Si, à l'instar de mon collègue le juge Muldoon, j'avais conclu à l'existence de quelque risque d'iniquité ou de déni de justice pour le requérant, j'aurais pris la même décision. Eu égard aux faits de l'espèce, je ne tire toutefois pas cette conclusion.    L'observation stricte du délai n'aurait pratiquement rien changé d'important en l'espèce.    À mon avis, la dérogation n'est que de nature formelle et elle n'entraîne aucune violation de l'obligation d'agir équitablement envers le requérant.
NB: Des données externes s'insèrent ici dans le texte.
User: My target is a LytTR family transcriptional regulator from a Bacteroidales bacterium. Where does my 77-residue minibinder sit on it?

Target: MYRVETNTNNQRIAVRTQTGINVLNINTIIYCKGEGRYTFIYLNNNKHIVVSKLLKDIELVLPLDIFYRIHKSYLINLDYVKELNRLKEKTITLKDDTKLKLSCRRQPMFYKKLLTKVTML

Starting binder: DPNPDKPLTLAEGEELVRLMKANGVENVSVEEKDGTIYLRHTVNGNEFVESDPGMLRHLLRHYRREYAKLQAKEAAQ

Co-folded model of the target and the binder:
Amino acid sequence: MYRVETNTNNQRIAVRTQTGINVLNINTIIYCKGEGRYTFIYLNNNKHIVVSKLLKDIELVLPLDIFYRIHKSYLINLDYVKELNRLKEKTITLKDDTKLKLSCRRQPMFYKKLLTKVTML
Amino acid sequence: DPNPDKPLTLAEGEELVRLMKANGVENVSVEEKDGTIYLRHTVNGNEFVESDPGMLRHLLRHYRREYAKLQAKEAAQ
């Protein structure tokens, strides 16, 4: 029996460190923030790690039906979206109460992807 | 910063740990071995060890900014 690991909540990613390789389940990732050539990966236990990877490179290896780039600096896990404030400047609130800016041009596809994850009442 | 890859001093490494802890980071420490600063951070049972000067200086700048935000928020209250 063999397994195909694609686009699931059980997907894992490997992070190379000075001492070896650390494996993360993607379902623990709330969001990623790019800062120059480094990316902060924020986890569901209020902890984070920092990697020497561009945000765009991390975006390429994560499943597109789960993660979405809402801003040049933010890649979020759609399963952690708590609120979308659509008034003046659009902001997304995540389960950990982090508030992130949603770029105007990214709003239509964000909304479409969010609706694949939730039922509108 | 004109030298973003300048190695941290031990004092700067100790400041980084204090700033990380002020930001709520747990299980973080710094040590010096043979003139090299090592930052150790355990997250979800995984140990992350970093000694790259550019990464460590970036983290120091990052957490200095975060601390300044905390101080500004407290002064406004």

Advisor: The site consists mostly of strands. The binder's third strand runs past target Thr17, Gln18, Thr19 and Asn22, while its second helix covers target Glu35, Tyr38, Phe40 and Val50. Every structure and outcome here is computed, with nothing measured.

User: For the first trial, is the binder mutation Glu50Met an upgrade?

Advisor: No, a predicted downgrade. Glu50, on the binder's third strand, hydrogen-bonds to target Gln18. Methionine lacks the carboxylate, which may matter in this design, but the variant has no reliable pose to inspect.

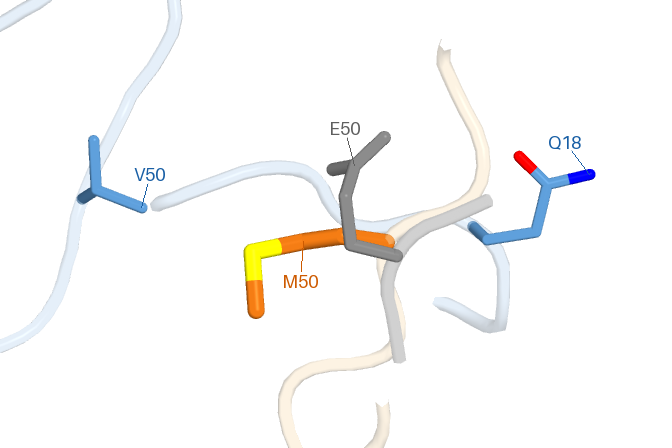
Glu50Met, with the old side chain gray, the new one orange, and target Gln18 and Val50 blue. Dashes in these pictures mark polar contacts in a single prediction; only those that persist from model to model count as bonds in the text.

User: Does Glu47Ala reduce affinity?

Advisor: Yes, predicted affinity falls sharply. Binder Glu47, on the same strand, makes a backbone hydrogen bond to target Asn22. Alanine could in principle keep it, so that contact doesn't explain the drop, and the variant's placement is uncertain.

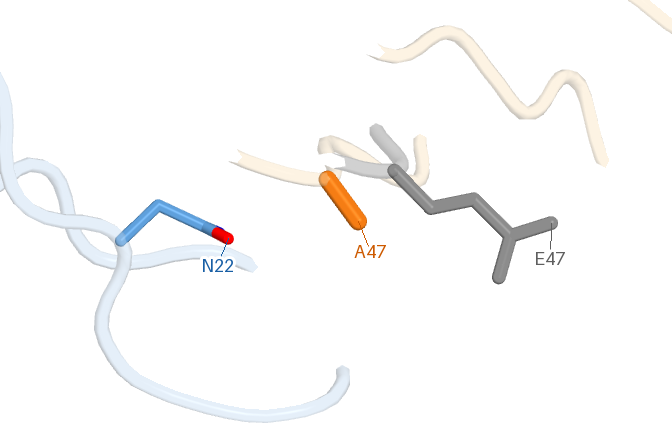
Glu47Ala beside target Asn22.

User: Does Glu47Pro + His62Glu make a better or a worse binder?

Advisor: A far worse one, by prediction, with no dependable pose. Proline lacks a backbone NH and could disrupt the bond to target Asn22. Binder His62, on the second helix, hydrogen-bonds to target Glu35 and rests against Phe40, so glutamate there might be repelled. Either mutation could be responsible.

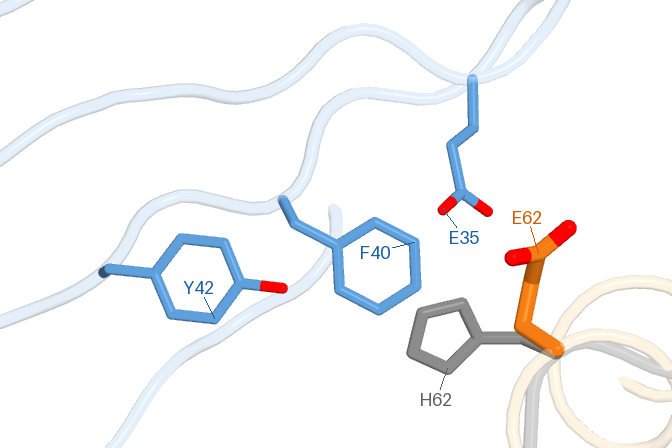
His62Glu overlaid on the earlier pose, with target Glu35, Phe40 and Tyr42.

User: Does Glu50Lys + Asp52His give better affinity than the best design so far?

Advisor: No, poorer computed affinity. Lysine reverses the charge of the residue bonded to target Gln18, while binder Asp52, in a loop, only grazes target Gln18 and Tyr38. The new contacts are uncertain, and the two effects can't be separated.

[77]            Dans Établissement William, précité, la juge Danièle Tremblay-Lamer a aussi indiqué que les directives sont utiles pour déterminer si le SCC agit de façon équitable (voir aussi Plante, précité; Sweet c. Canada (Procureur général), [2003] A.C.F. no 1845, 2003 CF 1438 au para. 21; Lee c. Canada (Sous-commissaire, Service correctionnel, région du Pacifique), [1994] 1 C.F. 15 au para. 13).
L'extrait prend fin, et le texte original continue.